One could say not too unfairly that BTX boils down to a wINdTunnEL.

What hasn’t been said but must surely be on the minds of buck-passed Taiwanese is Intel’s 180-degree turn on the CPU front.

If the future of computing is multiple cool cores, what do you need BTX for?

Even if the first dual-core son-of Dothans chew double the power current single Dothans swallow, that’s still quite handleable under the ATX standard, and there will be plenty of people who’ll be more than happy leaving things the way they are.

In the long run, BTX is a good idea, simply because it’s a more logical way to cool what needs to be cooled, but then, I’m not shelling out big bucks trying to implement what may be a one-shot wonder.

Not Until You Have To

There are some problems that go away if you ignore them long enough. BTX could end up being one of those.

When push comes to shove, Intel can ram this down the mobo makers and OEMs throats, but it’s at least questionable whether they’ll end up doing so.

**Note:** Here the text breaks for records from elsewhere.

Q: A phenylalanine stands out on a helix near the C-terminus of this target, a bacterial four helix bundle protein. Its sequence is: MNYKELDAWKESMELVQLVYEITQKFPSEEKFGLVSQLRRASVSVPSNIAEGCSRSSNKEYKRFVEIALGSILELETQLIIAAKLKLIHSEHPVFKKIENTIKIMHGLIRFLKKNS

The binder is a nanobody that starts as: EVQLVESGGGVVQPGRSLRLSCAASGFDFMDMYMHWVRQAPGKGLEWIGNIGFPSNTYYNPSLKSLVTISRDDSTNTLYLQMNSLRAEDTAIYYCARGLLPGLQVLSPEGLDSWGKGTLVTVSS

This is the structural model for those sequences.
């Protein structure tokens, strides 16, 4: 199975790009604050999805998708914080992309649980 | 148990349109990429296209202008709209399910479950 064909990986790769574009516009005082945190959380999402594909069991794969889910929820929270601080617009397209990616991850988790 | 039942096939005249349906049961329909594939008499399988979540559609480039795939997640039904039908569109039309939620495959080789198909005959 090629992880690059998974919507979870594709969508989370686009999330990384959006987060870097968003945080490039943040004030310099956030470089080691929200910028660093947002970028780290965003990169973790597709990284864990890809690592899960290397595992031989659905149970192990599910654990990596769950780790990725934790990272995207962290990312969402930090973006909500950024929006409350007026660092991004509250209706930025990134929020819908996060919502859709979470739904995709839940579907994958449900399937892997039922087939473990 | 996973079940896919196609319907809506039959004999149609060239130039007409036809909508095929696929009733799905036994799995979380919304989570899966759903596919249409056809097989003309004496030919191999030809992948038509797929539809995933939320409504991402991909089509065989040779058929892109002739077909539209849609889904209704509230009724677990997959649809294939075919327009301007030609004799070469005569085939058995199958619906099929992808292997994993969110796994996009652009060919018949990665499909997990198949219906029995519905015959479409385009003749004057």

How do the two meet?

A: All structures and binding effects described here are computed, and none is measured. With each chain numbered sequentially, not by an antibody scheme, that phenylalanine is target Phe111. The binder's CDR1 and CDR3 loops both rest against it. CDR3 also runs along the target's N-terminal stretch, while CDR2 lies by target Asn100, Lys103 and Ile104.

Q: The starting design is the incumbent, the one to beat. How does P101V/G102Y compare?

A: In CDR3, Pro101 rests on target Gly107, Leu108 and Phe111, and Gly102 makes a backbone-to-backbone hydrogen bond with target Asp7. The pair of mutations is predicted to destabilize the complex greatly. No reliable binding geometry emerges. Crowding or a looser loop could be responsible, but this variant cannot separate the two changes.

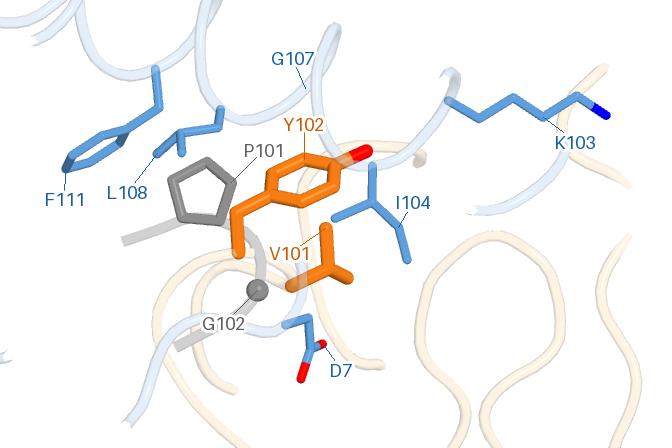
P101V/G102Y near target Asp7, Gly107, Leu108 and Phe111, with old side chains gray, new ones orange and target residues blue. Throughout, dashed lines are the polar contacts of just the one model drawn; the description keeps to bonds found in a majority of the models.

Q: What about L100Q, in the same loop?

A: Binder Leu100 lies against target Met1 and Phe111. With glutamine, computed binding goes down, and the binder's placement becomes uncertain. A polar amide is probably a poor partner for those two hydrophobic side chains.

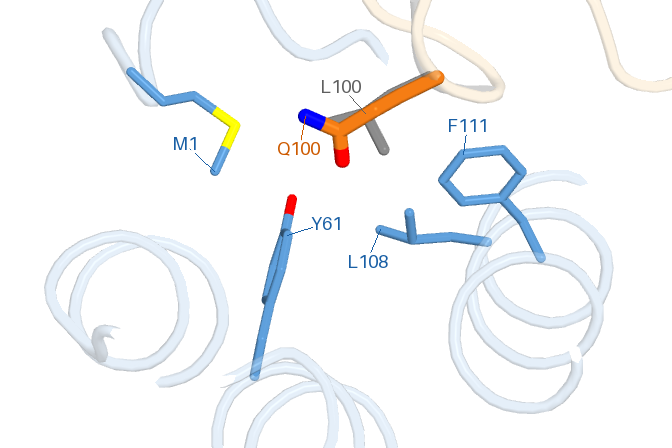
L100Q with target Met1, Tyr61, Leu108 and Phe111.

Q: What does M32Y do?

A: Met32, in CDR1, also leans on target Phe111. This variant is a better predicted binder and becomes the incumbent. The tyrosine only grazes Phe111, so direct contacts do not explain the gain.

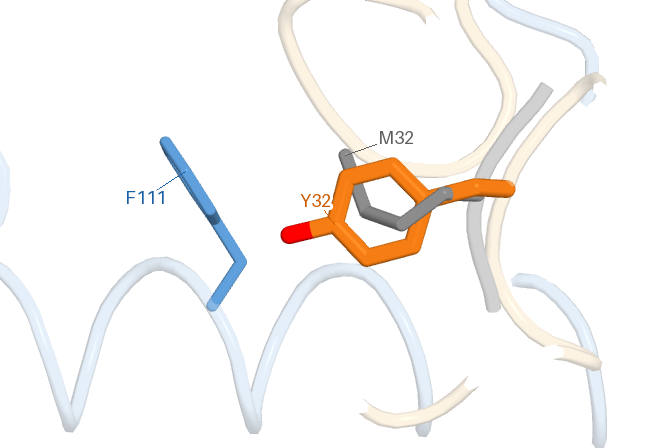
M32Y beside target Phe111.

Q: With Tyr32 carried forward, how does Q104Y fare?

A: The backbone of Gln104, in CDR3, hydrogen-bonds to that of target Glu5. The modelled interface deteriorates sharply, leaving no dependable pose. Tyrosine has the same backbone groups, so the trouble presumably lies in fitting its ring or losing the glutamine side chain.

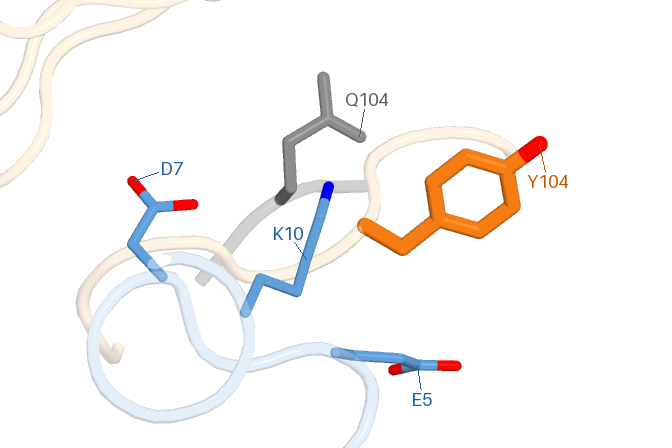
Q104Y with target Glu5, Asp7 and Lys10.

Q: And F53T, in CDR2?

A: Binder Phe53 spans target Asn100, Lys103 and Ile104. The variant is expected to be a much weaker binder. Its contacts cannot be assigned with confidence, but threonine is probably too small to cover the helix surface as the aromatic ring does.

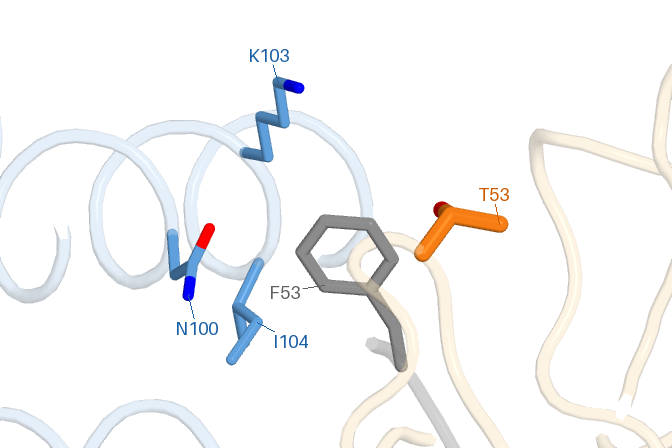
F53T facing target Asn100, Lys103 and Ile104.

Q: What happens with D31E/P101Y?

The real test will come when the first Intel dual-cores come out. Will everyone get in line, or will there be ATX dual-cores?

Certainly AMD’s current lack of desire to adapt BTX will assist any rebels out there. As this points out, BTX presents challenges to Hammer mobo design.

There are certain items that people are highly reluctant to change as part of an upgrade if they can avoid it. Cases and power supplies seem to fall into that category. Yes, people will buy a cooler looking case or a heftier power supply, but that’s because they want or need such things. Tell people that they have to replace such things and spend a couple hundred extra dollars simply because “Intel says,” and that’s a different story. Different enough to make more people look towards Green.

Ironically, by this time next year, AMD’s biggest advantage may not be performance or x86-64 or geeky things like that. The biggest positive factor swaying people (even, to a lesser degree in the OEM market) could well be “if I buy AMD, I don’t have to pay extra for BTX.” In the OEM market, plenty of people will say that without even knowing they are; they’ll just know the Intel system costs a little too much for them.

This is why BTX is on shaky ground. Maybe it will win out. Maybe it won’t. So don’t buy into it unless you have to, and may not even then.